What the task requires: Some lines in the entries contain the word "helix". Copy all of them.

Input:
= Beginning of Section =

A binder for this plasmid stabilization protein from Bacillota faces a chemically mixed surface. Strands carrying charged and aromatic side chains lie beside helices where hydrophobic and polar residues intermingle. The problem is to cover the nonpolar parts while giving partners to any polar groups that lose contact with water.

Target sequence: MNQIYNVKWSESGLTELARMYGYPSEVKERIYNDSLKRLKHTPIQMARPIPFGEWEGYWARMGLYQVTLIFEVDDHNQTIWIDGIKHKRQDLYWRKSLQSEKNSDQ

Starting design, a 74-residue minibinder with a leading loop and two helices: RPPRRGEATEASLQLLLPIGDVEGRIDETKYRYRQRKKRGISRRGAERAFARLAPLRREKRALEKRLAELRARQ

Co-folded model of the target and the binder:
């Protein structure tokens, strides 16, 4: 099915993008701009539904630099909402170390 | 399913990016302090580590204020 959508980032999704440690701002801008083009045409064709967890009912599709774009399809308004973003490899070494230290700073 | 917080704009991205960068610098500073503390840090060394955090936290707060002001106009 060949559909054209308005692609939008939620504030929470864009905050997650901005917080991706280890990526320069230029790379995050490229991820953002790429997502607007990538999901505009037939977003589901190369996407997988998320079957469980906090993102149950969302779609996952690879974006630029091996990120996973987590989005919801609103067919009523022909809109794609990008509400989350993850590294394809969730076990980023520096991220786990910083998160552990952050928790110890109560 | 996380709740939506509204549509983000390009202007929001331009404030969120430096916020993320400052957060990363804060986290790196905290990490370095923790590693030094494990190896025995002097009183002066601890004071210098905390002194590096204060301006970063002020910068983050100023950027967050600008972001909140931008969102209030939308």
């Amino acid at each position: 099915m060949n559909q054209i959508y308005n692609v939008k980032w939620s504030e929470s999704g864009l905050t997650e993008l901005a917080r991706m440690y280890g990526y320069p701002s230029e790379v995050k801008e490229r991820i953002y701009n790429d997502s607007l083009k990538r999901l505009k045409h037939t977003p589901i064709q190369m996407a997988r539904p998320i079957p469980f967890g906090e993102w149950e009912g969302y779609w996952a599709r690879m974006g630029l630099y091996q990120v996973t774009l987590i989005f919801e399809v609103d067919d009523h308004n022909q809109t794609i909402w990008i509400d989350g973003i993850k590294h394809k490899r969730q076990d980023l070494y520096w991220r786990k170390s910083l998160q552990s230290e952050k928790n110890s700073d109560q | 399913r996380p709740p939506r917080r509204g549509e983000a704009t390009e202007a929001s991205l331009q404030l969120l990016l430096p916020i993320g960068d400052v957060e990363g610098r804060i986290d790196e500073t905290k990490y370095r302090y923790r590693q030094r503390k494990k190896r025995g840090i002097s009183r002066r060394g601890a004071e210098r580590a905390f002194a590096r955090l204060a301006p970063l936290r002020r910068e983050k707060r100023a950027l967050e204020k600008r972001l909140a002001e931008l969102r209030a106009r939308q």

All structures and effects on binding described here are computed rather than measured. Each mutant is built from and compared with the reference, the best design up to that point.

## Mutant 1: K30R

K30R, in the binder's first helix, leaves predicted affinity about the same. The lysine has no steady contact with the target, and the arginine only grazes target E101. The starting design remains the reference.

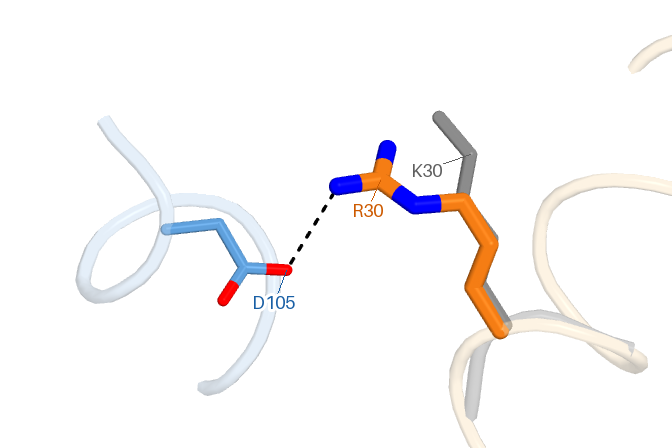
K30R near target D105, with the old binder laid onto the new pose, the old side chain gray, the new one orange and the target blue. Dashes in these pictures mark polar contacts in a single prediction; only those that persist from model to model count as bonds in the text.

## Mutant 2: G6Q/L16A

= End of Section =
= Beginning of Section =

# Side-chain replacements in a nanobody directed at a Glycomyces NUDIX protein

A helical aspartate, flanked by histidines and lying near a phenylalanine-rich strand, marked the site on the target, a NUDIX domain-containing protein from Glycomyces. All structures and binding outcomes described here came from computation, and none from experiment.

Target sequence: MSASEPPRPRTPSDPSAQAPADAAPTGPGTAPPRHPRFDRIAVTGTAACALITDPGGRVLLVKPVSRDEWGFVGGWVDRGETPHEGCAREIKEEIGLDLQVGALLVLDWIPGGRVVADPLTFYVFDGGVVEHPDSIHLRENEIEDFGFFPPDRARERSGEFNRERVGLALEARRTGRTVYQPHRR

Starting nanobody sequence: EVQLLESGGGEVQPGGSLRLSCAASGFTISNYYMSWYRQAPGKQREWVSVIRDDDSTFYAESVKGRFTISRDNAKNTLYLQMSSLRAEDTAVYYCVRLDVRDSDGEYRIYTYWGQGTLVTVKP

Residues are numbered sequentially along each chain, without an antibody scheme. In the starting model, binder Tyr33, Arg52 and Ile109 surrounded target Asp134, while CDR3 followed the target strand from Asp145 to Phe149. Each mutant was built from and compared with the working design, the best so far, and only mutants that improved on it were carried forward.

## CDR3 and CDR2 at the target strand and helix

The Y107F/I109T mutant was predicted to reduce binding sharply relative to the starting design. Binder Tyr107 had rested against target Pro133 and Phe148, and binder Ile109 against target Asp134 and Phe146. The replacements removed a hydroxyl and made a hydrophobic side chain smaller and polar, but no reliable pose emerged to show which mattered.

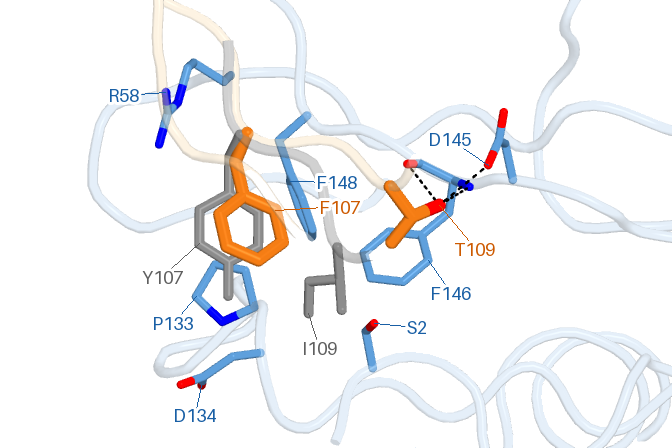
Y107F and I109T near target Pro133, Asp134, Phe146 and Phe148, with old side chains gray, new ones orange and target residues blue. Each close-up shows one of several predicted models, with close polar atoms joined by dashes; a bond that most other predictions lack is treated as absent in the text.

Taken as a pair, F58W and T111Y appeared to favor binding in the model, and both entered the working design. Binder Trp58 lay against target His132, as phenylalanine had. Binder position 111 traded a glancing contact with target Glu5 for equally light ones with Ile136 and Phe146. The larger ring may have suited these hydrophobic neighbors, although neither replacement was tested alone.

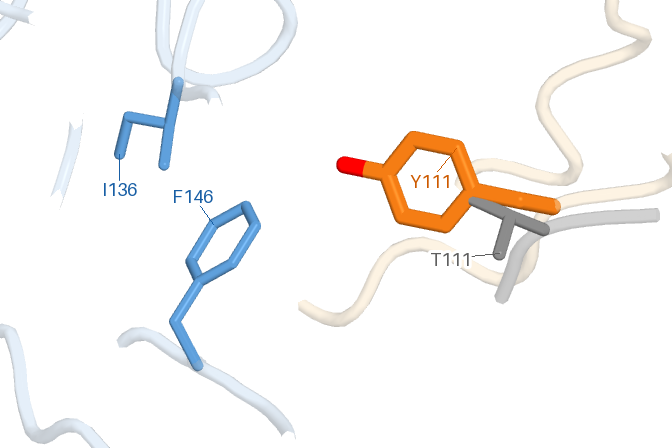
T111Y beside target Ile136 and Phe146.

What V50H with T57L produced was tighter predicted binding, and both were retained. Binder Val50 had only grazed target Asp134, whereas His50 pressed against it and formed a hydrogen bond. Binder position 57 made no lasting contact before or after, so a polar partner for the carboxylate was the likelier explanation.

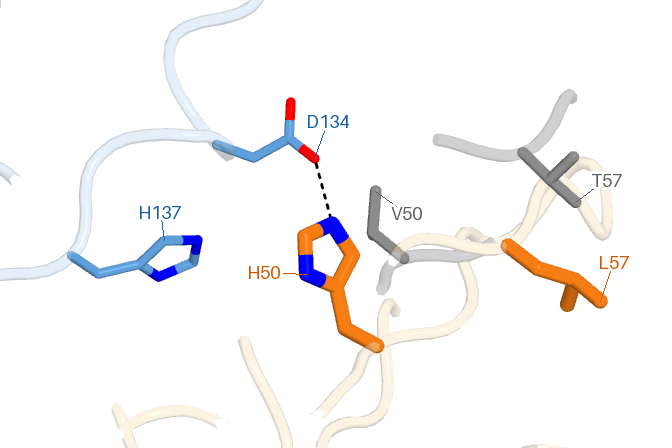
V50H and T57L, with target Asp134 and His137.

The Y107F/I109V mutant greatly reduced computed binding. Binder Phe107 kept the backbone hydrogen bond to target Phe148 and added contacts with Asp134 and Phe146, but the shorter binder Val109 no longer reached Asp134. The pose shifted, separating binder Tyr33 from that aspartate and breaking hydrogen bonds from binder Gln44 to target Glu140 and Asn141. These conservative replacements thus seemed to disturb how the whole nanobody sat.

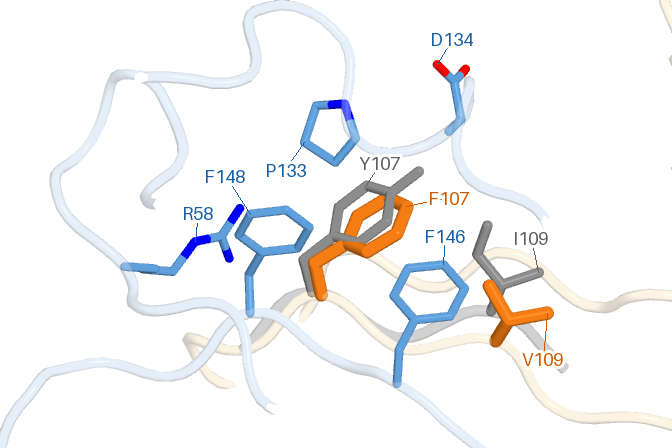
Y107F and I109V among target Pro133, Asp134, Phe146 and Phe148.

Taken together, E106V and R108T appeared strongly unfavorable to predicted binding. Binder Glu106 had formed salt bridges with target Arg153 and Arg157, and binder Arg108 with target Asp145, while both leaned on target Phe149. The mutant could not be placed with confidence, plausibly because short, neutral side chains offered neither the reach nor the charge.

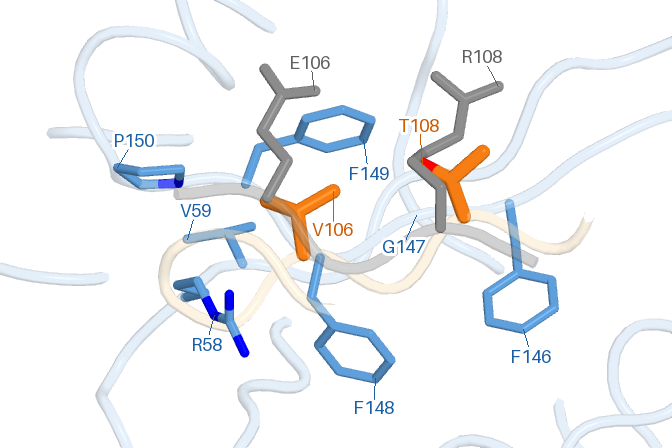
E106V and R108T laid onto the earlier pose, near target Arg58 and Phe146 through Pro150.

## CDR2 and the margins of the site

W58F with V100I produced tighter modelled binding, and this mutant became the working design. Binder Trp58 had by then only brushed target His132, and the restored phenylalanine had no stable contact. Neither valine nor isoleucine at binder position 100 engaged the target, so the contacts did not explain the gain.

= End of Section =

Solution to this task:
K30R, in the binder's first helix, leaves predicted affinity about the same. The lysine has no steady contact with the target, and the arginine only grazes target E101. The starting design remains the reference.
## CDR3 and CDR2 at the target strand and helix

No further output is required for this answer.